Test 1/3: How to center a div?

Here, Stack Overflow is in third place, just below the middle of the page on my standard 27-inch monitor.

Stack Overflow is in third place.

Quiz 2/3: What does yield do in Python?

This is the fifth most popular question on Stack Overflow.

Here, Stack Overflow ranks fourth, but I don’t even need to click on the link because the featured snippet above answers my question.

If I didn’t have a vertical monitor, I would have to scroll.

Test 3/3: How to undo local git commits?

This is the second most popular question on Stack Overflow.

Here’s the problem:

Google has featured snippet elements that allow you to answer some of the most popular questions without even having to click.

In other situations, Stack Overflow is not even in the top two or even the top five links on the page.

Added to this are featured snippets, related questions, and YouTube videos, which usually push Stack Overflow further down the screen.

Thanks to the featured snippet and related questions, SO has dropped below half a screen.

Data shows that the first result on Google receives 27.6% of all clicks, while the top three results receive almost 55% of all clicks.

If you’re not in the top three results… traffic drops exponentially.

4. AI also affects

And, finally, the obvious answer is II. ChatGPT does a really good job with coding. Now I don’t even use it for anything else.

Given the sharp fall since November 30, 2022, II also accelerated the fall of SO.

ChatGPT was released on November 30, 2022.

Is it fair? Not really. Stack Overflow gives all their data away for free, maintains the site for a decade and a half, and then OpenAI comes along and scrapes it and trains their models on it. No matter how you feel about the users and moderators of Stack Overflow, maintaining such a site is not cheap.

This could become a problem in the future.
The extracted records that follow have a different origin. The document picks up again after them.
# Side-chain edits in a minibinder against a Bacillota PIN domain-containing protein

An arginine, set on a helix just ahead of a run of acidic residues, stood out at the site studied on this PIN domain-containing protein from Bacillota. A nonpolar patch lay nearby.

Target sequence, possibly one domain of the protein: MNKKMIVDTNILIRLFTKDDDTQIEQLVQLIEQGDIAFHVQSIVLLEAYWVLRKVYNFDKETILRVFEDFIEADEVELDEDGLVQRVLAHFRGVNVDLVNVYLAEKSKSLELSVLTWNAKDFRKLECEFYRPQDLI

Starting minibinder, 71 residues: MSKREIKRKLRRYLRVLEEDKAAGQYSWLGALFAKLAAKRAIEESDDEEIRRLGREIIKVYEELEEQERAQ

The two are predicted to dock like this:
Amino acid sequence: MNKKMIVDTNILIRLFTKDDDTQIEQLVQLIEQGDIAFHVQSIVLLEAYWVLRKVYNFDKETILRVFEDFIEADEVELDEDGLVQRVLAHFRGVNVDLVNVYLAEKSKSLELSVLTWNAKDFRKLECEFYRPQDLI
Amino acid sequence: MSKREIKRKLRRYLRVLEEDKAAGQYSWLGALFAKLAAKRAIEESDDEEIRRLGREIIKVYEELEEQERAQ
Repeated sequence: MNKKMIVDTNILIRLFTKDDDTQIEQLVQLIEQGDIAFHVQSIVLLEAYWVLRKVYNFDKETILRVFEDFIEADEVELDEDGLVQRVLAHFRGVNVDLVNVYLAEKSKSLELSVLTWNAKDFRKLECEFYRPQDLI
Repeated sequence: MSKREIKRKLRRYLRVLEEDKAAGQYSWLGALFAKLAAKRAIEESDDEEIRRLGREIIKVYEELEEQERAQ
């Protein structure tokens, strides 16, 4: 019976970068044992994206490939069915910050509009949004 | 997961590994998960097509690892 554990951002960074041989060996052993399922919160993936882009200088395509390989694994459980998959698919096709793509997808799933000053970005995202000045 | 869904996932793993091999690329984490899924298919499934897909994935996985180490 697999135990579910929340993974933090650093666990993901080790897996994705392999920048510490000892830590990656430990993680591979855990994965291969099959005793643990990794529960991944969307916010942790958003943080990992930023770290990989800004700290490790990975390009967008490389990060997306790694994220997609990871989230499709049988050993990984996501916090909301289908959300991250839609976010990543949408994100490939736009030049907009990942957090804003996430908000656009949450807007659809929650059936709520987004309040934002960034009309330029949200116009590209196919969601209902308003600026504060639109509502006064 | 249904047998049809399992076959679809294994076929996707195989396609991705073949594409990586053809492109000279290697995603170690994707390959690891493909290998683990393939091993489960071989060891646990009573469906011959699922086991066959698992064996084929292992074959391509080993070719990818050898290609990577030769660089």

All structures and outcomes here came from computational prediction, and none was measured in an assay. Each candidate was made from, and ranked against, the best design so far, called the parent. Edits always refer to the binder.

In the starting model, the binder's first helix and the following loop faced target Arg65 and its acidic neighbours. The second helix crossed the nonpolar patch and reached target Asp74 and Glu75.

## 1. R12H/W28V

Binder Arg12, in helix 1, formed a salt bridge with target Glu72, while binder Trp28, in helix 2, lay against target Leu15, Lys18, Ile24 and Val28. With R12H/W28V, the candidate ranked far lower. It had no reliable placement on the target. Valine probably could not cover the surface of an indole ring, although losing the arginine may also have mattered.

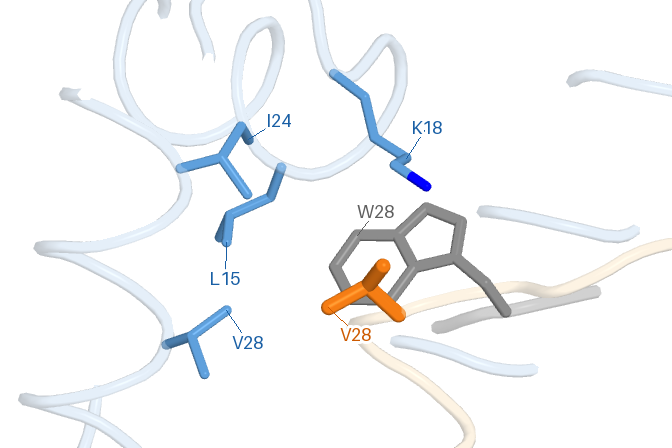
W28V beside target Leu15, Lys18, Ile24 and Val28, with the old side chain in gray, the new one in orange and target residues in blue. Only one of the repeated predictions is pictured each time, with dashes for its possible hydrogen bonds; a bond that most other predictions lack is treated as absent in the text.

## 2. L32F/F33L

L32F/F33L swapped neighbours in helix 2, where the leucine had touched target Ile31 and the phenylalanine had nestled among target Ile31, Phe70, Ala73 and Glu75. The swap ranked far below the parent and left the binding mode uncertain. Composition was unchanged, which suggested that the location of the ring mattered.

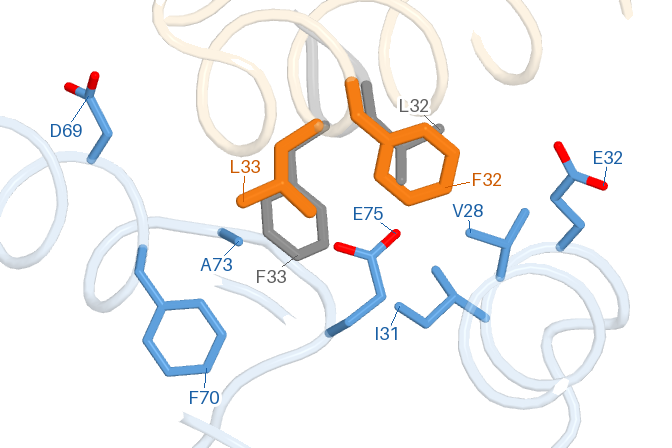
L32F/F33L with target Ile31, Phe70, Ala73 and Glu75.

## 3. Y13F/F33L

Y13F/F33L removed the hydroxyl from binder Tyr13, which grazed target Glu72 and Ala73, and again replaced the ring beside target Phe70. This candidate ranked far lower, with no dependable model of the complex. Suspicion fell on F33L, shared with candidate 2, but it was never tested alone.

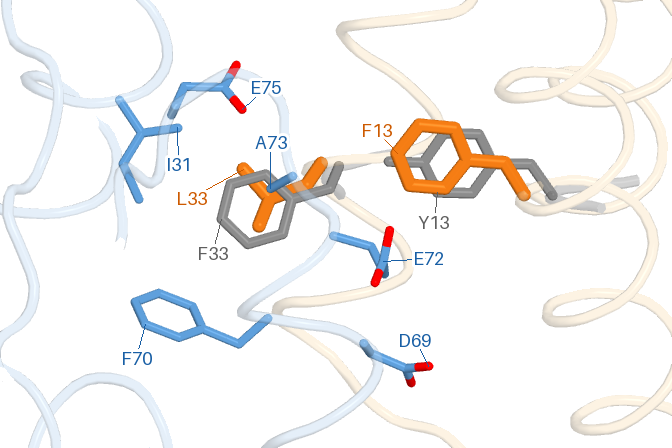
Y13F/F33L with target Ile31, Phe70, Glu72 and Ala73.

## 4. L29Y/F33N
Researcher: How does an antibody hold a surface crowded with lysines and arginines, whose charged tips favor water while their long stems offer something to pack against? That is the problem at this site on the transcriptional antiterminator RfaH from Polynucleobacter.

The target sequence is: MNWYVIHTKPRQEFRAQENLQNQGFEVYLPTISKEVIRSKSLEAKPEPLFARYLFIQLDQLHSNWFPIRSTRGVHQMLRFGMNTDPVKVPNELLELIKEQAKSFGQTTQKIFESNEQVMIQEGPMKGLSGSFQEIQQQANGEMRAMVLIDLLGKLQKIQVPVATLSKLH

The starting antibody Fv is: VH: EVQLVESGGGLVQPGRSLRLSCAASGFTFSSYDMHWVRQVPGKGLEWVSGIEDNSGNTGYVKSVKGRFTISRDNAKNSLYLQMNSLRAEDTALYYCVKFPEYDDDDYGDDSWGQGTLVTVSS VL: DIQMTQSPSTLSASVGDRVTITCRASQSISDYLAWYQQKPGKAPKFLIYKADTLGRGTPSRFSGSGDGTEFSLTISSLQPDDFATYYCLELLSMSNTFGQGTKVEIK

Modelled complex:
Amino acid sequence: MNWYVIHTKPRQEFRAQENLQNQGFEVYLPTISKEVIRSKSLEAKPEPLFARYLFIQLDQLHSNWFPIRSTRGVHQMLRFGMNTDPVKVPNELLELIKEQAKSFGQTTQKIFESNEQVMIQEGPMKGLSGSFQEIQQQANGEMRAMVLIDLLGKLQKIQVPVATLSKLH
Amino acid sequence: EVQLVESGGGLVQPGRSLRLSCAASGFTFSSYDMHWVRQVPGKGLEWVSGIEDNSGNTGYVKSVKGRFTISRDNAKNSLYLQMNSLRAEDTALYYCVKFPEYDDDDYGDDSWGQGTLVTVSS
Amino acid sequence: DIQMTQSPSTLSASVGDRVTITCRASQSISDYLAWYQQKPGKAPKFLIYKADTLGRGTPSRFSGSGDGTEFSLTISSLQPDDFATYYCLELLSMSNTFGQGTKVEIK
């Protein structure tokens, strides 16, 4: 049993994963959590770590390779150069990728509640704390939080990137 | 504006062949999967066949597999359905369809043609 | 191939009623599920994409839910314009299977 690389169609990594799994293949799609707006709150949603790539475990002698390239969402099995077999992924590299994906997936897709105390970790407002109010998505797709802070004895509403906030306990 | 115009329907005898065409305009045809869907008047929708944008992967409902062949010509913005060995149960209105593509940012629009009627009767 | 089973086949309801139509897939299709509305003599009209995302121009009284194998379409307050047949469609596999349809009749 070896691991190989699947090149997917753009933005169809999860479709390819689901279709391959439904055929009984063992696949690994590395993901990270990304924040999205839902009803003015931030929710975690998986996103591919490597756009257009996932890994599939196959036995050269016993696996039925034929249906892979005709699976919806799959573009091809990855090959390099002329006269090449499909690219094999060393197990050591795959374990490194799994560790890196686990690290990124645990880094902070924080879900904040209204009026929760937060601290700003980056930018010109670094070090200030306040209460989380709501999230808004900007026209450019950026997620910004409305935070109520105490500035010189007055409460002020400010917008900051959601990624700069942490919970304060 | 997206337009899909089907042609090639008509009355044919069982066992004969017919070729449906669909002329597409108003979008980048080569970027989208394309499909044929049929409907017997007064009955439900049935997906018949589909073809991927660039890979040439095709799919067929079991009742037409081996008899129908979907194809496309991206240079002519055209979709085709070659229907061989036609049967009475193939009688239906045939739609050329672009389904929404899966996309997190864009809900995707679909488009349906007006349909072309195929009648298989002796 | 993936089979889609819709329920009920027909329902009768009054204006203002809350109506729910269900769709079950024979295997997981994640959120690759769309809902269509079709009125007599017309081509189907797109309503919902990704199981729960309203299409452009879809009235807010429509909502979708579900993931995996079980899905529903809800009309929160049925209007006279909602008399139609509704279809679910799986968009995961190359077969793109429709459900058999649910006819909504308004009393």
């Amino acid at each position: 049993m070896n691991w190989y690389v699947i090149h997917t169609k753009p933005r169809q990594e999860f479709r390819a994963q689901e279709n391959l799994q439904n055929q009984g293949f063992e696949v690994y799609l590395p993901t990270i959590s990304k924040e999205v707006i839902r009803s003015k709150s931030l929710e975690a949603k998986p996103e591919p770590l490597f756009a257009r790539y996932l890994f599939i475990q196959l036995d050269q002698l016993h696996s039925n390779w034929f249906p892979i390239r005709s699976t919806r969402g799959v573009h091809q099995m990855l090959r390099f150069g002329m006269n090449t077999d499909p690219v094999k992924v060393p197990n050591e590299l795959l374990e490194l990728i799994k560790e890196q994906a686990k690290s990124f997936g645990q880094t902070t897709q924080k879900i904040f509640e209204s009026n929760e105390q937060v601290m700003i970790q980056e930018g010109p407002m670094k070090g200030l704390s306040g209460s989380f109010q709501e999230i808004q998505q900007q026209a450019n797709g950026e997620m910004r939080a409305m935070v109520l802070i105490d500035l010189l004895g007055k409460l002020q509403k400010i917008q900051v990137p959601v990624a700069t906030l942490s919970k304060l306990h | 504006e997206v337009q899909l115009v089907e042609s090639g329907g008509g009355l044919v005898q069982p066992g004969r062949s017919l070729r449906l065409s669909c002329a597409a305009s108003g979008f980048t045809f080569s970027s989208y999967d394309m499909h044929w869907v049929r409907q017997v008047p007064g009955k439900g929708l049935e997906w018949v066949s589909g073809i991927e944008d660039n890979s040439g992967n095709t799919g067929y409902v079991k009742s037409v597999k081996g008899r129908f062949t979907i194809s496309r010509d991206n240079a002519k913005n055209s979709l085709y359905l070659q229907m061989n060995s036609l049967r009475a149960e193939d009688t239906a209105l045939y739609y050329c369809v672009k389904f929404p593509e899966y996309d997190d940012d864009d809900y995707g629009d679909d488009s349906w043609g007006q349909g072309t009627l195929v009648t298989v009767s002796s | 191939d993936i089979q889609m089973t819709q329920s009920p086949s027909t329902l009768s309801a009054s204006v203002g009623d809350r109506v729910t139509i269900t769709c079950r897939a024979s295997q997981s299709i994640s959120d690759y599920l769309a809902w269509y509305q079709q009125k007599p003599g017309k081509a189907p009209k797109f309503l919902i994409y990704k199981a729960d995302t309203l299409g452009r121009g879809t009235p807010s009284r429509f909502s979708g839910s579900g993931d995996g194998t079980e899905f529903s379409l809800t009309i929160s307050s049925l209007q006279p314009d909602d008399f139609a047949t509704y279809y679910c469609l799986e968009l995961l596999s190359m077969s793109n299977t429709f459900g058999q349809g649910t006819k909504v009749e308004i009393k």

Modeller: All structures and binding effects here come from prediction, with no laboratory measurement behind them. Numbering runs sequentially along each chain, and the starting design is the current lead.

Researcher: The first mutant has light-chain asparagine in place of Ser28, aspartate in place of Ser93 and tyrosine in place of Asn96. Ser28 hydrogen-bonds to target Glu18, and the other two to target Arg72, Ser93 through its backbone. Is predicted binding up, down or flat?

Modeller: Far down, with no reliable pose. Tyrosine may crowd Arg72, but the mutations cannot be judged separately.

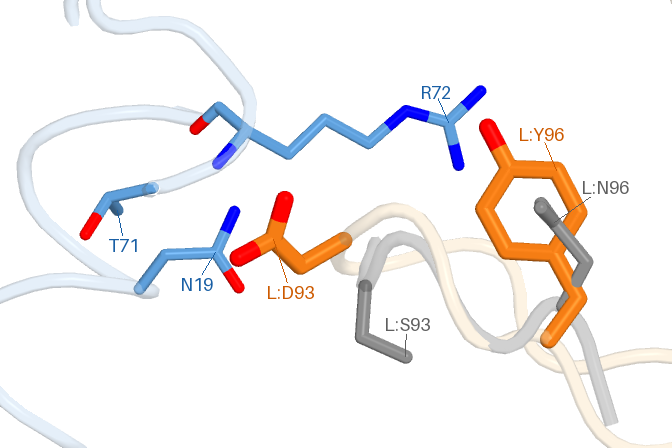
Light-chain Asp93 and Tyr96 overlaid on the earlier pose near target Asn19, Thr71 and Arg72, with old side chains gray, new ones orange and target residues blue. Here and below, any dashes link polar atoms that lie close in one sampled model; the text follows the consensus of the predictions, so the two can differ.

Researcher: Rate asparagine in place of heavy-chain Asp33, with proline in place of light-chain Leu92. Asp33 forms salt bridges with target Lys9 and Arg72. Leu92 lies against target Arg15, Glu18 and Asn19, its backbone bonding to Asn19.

The fewer questions and answers that appear online, the less data there is to train AI. And how can AI improve if it reduces human data? So if everyone goes to ChatGPT for help debugging their confusing problem with React 18 or C++21, then when C++72 or React 37 comes out, we might have small difficulty

And the situation for data scrapers of the future will also be difficult. Companies like Reddit and Twitter (X?) are adapting to AI data scrapers by charging for their APIs.

But it is logical that programmers prefer AI site Stack Overflow.

II fast — you don’t have to wait for your question to be answered.

II friendly — you don’t have to wait for your question to be marked as a duplicate.

II works with you politely — you won’t be called dumb for your question or posting the following comments.

“This question has already been answered”
“Did you try Googling first?”
“Repeat the question”
“Read the documentation”

ChatGPT: “Here’s the answer”

But remember, very often II is wrong. However, AI is only a tool, not a replacement for abilities.


Stack Overflow’s decline may continue, especially given Google Search Labs’ beta. Now we don’t need to call or even read at all. Just send a search query and copy.

Stack Overflow is actually right below this answer, but… one less click plus a handy copy button? As much as I wish for SO survival…it’s really, really cool.

In response to claims of decline. Stack Overflow released OverflowAI.

And I tried it, here is the first impression:

“My HTTP GET request works in Postman but not in Django. I keep getting this error message. What’s going on?”

OverflowAI: “But how do you not know this? Are you stupid? I will not answer, this question has already been answered. Good luck (you’ll need it).”